Collected data
========================================

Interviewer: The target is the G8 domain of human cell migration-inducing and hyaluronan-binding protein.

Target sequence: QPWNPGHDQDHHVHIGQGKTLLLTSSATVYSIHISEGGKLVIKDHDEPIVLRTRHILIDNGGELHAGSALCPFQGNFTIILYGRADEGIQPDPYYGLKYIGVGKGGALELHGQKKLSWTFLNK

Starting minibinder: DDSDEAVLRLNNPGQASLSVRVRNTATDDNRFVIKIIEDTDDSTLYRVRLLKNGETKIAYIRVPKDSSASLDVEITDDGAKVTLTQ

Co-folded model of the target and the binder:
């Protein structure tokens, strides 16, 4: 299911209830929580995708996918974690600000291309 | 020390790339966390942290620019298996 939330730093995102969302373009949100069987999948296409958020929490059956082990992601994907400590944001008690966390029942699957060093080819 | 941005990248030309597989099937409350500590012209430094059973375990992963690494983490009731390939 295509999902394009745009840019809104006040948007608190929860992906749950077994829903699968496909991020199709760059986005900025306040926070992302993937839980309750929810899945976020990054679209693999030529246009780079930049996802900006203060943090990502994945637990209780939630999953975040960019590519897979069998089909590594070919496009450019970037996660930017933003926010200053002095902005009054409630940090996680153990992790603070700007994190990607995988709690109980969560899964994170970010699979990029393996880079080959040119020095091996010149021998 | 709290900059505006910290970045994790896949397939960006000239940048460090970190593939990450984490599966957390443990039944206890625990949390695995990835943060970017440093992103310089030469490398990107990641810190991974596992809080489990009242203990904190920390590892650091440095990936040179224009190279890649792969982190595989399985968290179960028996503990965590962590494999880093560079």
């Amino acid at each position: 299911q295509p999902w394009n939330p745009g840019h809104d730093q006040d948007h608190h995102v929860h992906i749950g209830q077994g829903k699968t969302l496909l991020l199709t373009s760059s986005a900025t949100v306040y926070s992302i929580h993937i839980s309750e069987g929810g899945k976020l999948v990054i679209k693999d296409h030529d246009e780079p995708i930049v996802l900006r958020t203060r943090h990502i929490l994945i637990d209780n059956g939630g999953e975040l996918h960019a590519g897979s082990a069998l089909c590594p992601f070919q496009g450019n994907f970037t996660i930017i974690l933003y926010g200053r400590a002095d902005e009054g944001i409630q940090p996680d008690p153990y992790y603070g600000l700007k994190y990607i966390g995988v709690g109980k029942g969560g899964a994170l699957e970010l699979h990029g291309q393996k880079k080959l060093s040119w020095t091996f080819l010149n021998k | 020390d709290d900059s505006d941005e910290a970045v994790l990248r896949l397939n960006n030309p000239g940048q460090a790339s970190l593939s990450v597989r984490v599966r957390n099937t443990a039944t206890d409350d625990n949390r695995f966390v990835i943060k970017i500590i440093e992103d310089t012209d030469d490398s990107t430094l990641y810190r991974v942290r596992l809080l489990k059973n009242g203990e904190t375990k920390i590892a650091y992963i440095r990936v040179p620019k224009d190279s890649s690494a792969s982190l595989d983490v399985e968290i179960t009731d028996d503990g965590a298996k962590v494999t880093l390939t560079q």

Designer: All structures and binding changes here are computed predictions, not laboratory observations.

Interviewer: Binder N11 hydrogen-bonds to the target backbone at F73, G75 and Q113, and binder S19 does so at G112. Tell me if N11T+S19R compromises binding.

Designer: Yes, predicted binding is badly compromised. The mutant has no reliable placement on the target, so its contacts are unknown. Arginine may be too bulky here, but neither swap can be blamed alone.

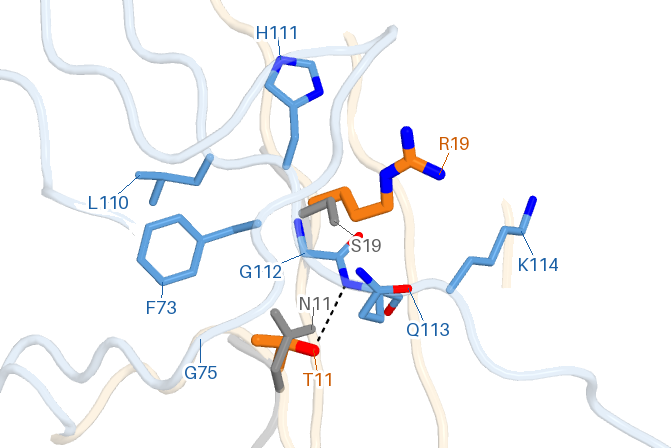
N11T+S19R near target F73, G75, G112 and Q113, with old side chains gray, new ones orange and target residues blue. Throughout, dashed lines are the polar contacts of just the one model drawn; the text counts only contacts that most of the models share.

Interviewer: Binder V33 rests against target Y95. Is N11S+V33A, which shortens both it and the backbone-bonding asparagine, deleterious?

========================================

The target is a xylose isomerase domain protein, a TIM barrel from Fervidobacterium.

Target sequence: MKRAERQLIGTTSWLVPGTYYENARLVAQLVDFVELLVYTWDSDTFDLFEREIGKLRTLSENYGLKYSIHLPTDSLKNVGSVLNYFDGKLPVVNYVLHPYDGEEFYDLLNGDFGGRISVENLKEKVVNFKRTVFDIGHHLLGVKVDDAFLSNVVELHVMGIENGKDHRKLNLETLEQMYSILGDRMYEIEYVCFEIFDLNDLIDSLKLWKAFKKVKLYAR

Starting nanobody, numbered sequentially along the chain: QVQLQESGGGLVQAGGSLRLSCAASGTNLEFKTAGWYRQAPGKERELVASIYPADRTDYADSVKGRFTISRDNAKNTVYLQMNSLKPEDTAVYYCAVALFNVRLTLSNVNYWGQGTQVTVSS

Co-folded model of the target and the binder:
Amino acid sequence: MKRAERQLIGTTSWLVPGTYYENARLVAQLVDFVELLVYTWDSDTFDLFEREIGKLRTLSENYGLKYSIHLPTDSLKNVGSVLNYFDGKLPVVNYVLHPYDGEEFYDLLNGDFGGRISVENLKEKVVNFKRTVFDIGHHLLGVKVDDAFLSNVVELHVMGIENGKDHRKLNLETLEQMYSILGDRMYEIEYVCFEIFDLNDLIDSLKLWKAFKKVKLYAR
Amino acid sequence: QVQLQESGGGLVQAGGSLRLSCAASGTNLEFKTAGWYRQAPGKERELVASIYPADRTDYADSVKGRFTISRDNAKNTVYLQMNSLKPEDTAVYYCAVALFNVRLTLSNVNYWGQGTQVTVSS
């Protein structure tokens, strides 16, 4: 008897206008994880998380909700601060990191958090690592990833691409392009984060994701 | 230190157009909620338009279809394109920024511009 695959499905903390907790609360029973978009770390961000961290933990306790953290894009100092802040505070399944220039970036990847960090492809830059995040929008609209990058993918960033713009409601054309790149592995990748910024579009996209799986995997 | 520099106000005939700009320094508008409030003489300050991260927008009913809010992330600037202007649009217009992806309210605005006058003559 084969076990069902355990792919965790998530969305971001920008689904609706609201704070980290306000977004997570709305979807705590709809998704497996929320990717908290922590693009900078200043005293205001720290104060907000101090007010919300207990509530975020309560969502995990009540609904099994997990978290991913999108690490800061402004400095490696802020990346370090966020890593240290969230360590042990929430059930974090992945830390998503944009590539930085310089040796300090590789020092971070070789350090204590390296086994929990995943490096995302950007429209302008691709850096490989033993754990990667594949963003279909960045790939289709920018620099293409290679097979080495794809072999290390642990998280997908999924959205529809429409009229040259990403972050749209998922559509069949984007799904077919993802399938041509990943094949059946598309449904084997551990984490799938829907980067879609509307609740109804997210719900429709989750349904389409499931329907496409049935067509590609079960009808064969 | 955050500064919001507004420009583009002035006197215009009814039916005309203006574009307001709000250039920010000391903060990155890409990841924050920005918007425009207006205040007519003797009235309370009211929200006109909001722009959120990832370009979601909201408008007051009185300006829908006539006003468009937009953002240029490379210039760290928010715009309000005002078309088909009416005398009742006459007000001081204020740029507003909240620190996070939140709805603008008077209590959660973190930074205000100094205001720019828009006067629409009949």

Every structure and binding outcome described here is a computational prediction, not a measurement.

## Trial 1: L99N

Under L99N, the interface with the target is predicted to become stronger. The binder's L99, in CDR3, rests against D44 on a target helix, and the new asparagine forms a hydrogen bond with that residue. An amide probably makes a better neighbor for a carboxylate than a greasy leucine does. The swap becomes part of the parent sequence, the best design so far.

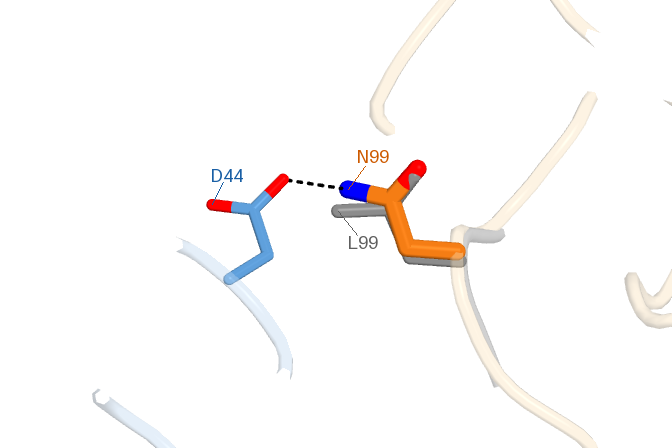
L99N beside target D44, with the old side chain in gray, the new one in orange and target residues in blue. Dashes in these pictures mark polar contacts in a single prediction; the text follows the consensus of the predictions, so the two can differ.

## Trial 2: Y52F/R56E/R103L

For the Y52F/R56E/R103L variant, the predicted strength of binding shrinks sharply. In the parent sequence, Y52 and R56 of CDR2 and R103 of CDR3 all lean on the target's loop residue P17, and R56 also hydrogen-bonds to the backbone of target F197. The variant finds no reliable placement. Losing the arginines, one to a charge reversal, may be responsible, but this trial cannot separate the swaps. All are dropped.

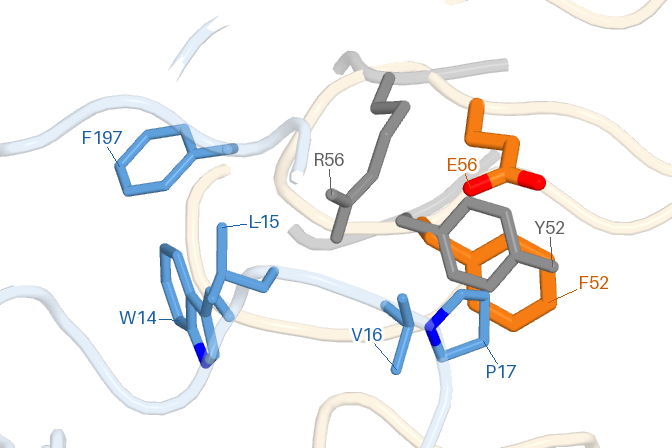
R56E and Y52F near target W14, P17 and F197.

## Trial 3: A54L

========================================

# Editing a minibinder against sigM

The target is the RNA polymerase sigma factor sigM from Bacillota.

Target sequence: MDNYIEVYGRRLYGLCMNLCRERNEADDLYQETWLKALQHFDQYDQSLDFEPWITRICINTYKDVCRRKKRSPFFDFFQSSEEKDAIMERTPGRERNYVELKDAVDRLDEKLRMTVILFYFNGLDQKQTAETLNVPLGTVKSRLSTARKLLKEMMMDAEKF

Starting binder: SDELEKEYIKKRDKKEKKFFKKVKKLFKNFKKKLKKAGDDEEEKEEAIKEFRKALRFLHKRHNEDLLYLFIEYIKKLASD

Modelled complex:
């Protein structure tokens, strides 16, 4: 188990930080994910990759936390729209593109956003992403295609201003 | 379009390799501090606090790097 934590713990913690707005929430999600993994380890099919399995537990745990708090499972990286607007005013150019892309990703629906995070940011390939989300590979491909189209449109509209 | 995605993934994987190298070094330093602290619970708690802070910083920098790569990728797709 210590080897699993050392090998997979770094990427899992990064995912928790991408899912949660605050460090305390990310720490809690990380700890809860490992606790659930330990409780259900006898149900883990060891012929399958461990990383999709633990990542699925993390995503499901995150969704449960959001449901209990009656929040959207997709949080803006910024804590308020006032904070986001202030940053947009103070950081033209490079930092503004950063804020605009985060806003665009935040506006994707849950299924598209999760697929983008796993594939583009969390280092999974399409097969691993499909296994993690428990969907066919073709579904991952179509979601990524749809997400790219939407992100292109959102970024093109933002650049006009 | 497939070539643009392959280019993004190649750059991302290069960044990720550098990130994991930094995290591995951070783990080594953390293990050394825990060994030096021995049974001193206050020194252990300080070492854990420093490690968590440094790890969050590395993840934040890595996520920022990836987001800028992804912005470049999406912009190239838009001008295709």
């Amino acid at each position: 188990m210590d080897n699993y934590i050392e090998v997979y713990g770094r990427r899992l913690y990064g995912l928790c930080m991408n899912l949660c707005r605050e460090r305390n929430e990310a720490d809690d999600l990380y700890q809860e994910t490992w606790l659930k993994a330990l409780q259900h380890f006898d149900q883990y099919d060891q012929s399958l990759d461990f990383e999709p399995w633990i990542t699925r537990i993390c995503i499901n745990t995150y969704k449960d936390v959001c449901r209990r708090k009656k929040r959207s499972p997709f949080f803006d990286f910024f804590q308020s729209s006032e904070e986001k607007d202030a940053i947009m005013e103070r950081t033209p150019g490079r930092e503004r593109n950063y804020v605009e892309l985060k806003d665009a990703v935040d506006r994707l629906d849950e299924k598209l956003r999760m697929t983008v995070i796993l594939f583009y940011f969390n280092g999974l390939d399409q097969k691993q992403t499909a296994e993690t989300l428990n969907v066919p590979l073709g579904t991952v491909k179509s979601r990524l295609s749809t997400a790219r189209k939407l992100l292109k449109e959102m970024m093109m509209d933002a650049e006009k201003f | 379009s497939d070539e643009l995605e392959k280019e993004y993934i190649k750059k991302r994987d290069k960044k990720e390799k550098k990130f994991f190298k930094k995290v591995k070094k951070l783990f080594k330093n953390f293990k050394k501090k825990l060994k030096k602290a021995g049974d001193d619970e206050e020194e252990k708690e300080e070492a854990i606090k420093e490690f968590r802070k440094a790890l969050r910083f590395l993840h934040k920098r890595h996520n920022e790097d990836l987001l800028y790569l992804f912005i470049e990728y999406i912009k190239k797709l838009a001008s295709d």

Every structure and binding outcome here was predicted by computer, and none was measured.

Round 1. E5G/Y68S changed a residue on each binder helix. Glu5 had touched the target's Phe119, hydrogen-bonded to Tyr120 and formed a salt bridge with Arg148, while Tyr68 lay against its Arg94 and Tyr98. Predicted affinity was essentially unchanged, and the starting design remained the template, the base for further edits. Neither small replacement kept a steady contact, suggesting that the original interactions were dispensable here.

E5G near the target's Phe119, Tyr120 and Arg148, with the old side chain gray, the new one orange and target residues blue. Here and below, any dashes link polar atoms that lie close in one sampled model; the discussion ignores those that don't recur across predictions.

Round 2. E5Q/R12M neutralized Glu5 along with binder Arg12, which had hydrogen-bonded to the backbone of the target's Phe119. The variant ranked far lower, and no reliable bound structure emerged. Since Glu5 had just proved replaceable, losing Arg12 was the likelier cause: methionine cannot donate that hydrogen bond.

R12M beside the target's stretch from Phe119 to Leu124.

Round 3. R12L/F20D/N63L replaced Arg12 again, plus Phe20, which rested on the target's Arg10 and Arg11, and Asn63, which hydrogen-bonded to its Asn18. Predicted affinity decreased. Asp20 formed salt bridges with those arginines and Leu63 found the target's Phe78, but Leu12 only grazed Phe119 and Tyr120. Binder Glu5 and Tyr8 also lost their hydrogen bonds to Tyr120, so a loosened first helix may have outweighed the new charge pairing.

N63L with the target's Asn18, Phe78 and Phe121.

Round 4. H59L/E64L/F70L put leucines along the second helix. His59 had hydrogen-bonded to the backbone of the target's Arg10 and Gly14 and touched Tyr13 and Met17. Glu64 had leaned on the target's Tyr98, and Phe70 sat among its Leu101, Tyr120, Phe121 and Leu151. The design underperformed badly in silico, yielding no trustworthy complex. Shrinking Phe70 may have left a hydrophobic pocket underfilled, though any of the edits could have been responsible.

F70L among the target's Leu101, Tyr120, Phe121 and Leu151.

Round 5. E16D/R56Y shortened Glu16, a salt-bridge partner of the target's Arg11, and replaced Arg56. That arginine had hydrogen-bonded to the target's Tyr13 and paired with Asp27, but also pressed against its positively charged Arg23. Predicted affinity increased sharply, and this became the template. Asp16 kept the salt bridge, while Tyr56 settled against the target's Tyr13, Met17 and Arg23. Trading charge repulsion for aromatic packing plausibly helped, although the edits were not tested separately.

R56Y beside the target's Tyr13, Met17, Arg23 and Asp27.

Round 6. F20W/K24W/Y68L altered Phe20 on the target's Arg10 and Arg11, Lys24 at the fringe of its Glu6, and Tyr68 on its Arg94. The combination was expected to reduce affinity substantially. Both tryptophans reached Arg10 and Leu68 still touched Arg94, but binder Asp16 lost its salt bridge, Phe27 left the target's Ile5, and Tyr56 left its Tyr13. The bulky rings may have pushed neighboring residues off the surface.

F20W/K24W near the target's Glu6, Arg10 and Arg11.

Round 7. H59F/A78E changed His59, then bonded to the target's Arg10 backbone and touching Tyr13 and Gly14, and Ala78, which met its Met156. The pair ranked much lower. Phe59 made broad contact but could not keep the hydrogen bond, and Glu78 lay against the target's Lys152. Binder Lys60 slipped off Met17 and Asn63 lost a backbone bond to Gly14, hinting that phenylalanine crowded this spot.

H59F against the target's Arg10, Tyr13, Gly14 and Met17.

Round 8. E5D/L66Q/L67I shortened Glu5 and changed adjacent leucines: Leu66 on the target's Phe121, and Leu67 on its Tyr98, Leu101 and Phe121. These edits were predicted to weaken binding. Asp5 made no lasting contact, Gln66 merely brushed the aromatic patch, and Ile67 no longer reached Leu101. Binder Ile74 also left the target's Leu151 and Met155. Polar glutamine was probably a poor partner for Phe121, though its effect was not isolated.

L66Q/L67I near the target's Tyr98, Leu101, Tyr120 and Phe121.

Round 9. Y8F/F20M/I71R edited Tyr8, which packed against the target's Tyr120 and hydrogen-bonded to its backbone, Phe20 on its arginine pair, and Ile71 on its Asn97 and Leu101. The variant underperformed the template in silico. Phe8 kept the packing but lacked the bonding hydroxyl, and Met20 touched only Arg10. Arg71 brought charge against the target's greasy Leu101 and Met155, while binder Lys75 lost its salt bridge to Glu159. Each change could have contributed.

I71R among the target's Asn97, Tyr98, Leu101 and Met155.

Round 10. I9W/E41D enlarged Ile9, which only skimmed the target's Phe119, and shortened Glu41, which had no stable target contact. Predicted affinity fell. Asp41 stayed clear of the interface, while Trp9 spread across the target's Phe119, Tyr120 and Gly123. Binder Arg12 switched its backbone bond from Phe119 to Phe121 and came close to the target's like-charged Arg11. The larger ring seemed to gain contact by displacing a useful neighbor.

========================================

Starting with the line with "Round 1. E5G/Y68S" above and going on through the line with "R12M beside the", transcribe every line exactly, both ends included, and add nothing.

» Problem solution
Round 1. E5G/Y68S changed a residue on each binder helix. Glu5 had touched the target's Phe119, hydrogen-bonded to Tyr120 and formed a salt bridge with Arg148, while Tyr68 lay against its Arg94 and Tyr98. Predicted affinity was essentially unchanged, and the starting design remained the template, the base for further edits. Neither small replacement kept a steady contact, suggesting that the original interactions were dispensable here.

E5G near the target's Phe119, Tyr120 and Arg148, with the old side chain gray, the new one orange and target residues blue. Here and below, any dashes link polar atoms that lie close in one sampled model; the discussion ignores those that don't recur across predictions.

Round 2. E5Q/R12M neutralized Glu5 along with binder Arg12, which had hydrogen-bonded to the backbone of the target's Phe119. The variant ranked far lower, and no reliable bound structure emerged. Since Glu5 had just proved replaceable, losing Arg12 was the likelier cause: methionine cannot donate that hydrogen bond.

R12M beside the target's stretch from Phe119 to Leu124.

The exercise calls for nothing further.